Жемчужная луна
Шрифт:
Ты слышишь, как замедляются удары его сердца? Гораздо быстрее, чем твои – он-то наверняка привык к таким приключениям. Для него это рутина, обычное дело. Очень скоро сердце твоего опытного любовника забьется ровно и спокойно. Тогда он отпустит тебя и потянется, наконец, за сигаретой. Неужели ты думаешь, что он в самом деле бросил курить? Не будь дурой. Он тут же закурит. Теперь он поимел тебя, и все в порядке – соблазнение окончено.

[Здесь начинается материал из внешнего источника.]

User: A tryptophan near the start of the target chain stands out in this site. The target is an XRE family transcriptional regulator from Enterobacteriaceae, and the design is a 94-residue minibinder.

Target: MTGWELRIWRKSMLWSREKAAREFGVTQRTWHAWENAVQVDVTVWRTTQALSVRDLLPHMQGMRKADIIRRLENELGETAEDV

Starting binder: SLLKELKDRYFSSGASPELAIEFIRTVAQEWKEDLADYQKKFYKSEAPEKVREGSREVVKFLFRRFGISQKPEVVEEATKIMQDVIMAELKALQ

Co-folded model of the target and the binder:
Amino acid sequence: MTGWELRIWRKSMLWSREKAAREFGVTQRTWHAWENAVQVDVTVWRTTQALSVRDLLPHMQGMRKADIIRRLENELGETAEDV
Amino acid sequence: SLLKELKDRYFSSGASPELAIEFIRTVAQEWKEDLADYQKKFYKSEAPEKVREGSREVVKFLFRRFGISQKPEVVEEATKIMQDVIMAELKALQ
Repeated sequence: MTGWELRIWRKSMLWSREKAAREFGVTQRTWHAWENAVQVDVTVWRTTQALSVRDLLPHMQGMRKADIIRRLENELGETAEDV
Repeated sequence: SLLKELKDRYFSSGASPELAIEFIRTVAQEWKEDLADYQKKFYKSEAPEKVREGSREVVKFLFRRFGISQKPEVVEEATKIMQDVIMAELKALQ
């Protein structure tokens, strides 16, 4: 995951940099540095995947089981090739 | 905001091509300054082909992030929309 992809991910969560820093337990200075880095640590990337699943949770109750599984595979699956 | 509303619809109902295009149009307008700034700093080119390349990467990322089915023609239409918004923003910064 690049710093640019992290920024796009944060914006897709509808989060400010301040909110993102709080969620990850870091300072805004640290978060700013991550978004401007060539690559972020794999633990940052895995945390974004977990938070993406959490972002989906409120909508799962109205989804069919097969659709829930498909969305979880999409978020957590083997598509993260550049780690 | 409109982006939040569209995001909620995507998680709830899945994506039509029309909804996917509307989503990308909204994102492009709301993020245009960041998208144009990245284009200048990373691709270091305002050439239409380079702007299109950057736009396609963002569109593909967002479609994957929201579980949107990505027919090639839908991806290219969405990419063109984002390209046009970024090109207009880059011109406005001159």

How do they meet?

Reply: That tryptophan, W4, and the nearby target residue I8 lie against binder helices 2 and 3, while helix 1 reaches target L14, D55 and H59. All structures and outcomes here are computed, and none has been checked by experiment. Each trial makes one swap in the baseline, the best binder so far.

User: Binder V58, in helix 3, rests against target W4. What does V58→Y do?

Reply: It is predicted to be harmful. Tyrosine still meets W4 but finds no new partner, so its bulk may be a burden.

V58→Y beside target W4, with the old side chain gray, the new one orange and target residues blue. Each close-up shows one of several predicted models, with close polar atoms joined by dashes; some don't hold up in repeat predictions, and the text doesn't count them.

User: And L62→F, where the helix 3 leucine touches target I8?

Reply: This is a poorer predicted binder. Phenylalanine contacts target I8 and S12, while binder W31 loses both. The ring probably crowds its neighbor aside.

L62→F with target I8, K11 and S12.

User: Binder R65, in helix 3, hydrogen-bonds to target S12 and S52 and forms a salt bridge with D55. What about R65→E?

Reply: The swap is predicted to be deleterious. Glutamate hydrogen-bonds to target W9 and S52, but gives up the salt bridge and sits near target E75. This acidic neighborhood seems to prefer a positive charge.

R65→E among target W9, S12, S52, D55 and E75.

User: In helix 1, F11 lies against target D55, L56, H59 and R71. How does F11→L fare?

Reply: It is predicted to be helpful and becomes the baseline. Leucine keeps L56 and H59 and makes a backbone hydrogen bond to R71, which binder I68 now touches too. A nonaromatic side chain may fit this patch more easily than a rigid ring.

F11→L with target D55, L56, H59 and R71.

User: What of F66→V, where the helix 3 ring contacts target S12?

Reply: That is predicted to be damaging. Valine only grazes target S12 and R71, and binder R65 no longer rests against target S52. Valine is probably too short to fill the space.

В любую секунду он оттолкнет тебя, как делали все мужчины до него. Если бы он был в твоем номере, он давно бы
Но ей не хотелось покидать его объятий! Она хотела бы провести в них всю жизнь, наивно веря, что его нежность, его ласки – это любовь, а не просто опытность. Но хватит на сегодня иллюзий; ей пора разжать его руки, пока он не сделал этого сам. Она может сохранить иллюзию только в том случае, если сохранит впечатление, что для него, как и для нее, это был редкий и чудесный танец любви, а не рутинная интрижка.
И Сэм отпустил Мейлин в ту же секунду, как ощутил ее дыхание – он знал, что обнимает ее слишком сильно. Ему хотелось, чтобы она была как можно ближе к нему, но его сильные руки, вероятно, сдавили ее так сильно, что она едва дышит, а ведь у нее тоже колотится сердце после такой бурной страсти.
Сэму хотелось, чтобы она отдышалась и вернулась в его объятия: они смогут устроиться поудобнее и будут целоваться и шептаться в промежутках между поцелуями… пока наконец им снова не захочется слиться в страсти.
Но Мейлин стала выбираться из постели, и хотя Сэм не мог видеть, что она делает в окружающей их темноте, он услышал шорох платья – она одевалась.
И тут в тишине послышался еще один звук – звук его голоса. Он задал вопрос, который часто слышал в аналогичных обстоятельствах, но на который никогда не отвечал. Это всегда спрашивали его любовницы, когда он быстро – хотя и не так быстро, как она, – ударялся в бега.
– Ты уже уходишь?
– Да.
«Пожалуйста, не уходи!» Но эта просьба так и осталась в душе Сэма. Мейлин хотела уйти. Ей, как и ему когда-то, нужно было только наслаждение, и ничего больше. Теперь же она стремилась к уединению, к одиночеству.
Интересно, подумал Сэм, испытывали ли женщины, чьи постели он покидал столь же спешно, ту же горечь? Но ведь он никогда и не предлагал им что-то большее, чем секс. Начиная с требования, чтобы они встретились у него, и кончая требованием, чтобы они занимались сексом в темноте, Мейлин вела себя с ним точь-в-точь как он с другими женщинами.
Теперь она хотела уйти. Казалось, она даже больше, чем он, хотела установить барьер между половым актом и личными чувствами.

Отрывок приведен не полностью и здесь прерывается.